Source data
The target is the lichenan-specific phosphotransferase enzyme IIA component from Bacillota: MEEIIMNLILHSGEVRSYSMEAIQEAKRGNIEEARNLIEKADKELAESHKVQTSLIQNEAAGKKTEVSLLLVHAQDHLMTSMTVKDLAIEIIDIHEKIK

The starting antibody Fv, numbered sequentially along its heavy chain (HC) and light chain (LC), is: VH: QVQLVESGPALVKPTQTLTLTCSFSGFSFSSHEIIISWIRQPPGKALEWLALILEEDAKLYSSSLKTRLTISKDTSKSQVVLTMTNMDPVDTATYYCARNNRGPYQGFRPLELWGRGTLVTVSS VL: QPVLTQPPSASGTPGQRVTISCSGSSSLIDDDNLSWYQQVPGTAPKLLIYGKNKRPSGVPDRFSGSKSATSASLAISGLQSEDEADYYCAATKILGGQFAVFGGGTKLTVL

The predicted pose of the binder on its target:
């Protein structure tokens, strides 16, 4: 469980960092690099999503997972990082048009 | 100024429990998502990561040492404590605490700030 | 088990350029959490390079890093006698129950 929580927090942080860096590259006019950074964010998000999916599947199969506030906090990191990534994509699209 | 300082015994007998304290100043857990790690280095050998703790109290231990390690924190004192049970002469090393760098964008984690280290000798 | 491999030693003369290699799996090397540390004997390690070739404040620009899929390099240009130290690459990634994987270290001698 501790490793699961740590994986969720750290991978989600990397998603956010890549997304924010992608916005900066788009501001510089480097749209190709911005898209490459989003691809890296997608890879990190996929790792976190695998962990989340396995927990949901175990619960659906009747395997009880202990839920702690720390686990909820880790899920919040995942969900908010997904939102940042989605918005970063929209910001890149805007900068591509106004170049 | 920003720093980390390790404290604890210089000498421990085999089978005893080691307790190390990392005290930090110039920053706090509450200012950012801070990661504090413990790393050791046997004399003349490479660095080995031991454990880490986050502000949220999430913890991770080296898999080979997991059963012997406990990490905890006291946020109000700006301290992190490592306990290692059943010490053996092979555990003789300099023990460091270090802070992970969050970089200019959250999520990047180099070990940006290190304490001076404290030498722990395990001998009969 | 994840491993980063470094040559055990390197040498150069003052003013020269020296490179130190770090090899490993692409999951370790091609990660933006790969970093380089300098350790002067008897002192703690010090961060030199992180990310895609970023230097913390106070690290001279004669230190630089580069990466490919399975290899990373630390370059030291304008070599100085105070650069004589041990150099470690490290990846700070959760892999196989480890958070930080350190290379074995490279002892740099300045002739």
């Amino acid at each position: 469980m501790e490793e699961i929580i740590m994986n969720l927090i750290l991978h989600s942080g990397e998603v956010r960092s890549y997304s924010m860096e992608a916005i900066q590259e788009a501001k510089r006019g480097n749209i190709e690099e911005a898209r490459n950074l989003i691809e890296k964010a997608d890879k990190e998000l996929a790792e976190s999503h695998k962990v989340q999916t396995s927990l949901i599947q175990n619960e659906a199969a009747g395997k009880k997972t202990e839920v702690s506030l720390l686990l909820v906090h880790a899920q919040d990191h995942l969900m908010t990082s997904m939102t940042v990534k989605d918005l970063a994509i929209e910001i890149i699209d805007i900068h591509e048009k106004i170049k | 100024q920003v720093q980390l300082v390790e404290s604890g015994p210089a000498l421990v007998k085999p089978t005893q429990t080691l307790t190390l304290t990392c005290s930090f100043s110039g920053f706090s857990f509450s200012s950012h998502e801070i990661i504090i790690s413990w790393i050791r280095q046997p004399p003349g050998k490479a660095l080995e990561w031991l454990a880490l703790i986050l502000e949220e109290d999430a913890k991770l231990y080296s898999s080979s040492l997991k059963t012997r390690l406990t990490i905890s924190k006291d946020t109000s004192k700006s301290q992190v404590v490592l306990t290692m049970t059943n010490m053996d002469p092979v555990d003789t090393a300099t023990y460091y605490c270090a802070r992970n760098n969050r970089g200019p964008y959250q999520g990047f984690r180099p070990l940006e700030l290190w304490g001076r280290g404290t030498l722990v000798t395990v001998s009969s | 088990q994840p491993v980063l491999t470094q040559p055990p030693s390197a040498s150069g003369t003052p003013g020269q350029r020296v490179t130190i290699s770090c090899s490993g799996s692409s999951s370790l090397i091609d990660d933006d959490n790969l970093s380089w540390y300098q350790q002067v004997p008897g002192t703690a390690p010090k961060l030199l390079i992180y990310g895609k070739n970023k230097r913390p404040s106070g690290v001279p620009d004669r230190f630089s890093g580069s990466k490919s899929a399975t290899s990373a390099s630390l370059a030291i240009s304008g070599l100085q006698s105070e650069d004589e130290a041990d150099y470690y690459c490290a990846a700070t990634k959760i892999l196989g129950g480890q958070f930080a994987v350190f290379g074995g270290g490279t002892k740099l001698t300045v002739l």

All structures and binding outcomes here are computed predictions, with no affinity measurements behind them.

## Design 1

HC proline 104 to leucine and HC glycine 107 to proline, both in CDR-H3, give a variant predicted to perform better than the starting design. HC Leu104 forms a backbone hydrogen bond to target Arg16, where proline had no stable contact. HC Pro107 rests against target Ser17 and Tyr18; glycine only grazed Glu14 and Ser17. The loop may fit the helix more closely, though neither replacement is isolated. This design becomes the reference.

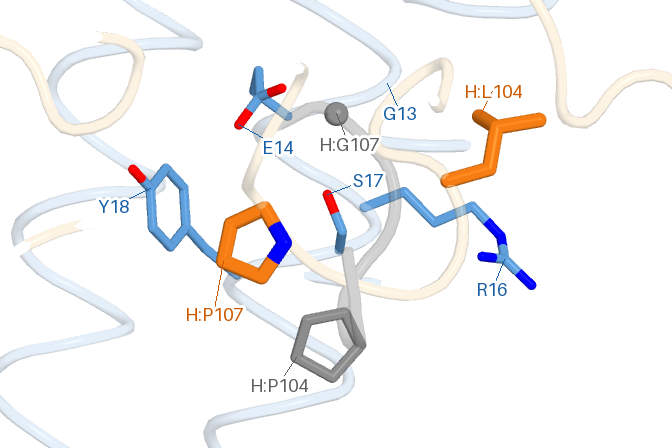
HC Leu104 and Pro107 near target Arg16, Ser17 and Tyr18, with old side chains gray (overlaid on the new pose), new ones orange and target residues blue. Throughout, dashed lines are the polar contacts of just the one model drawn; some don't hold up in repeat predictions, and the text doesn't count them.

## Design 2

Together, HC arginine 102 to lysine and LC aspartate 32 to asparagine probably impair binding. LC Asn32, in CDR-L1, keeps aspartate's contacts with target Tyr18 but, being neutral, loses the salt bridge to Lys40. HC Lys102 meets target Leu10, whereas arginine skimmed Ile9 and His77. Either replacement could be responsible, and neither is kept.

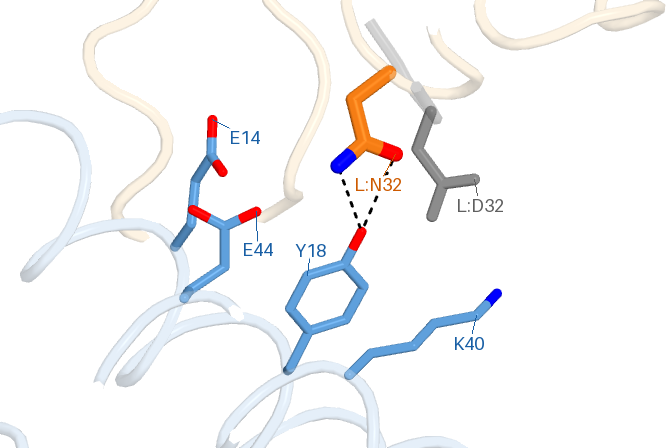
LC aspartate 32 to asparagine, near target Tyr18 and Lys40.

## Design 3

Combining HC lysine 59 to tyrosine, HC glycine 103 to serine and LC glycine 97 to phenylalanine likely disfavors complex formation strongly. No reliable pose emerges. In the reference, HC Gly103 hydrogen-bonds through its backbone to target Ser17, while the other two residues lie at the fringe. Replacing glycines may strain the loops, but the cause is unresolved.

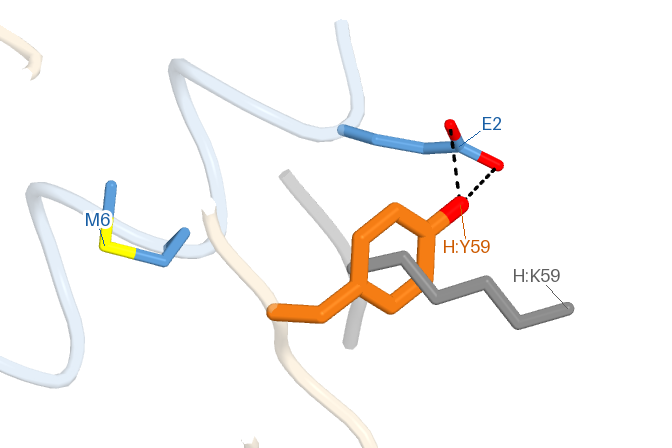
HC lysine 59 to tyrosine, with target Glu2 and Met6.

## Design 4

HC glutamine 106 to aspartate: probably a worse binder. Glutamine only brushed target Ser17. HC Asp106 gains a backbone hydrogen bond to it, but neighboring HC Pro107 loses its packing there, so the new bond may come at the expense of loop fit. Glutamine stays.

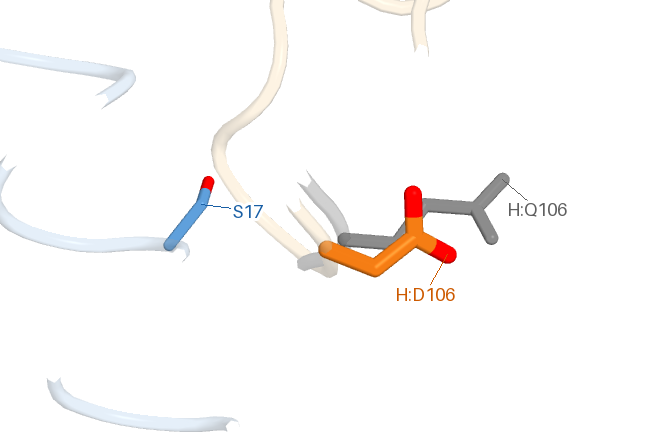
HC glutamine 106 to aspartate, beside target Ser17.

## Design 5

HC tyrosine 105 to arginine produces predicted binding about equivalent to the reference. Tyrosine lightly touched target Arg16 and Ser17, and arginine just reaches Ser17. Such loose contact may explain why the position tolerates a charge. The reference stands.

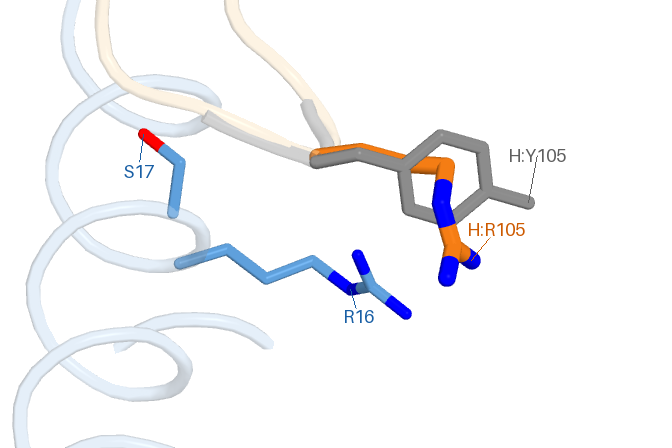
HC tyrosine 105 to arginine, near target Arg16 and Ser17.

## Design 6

* Required action
Extract all lines from the data in which "reference" is found.

* Solution for this task
HC proline 104 to leucine and HC glycine 107 to proline, both in CDR-H3, give a variant predicted to perform better than the starting design. HC Leu104 forms a backbone hydrogen bond to target Arg16, where proline had no stable contact. HC Pro107 rests against target Ser17 and Tyr18; glycine only grazed Glu14 and Ser17. The loop may fit the helix more closely, though neither replacement is isolated. This design becomes the reference.
Combining HC lysine 59 to tyrosine, HC glycine 103 to serine and LC glycine 97 to phenylalanine likely disfavors complex formation strongly. No reliable pose emerges. In the reference, HC Gly103 hydrogen-bonds through its backbone to target Ser17, while the other two residues lie at the fringe. Replacing glycines may strain the loops, but the cause is unresolved.
HC tyrosine 105 to arginine produces predicted binding about equivalent to the reference. Tyrosine lightly touched target Arg16 and Ser17, and arginine just reaches Ser17. Such loose contact may explain why the position tolerates a charge. The reference stands.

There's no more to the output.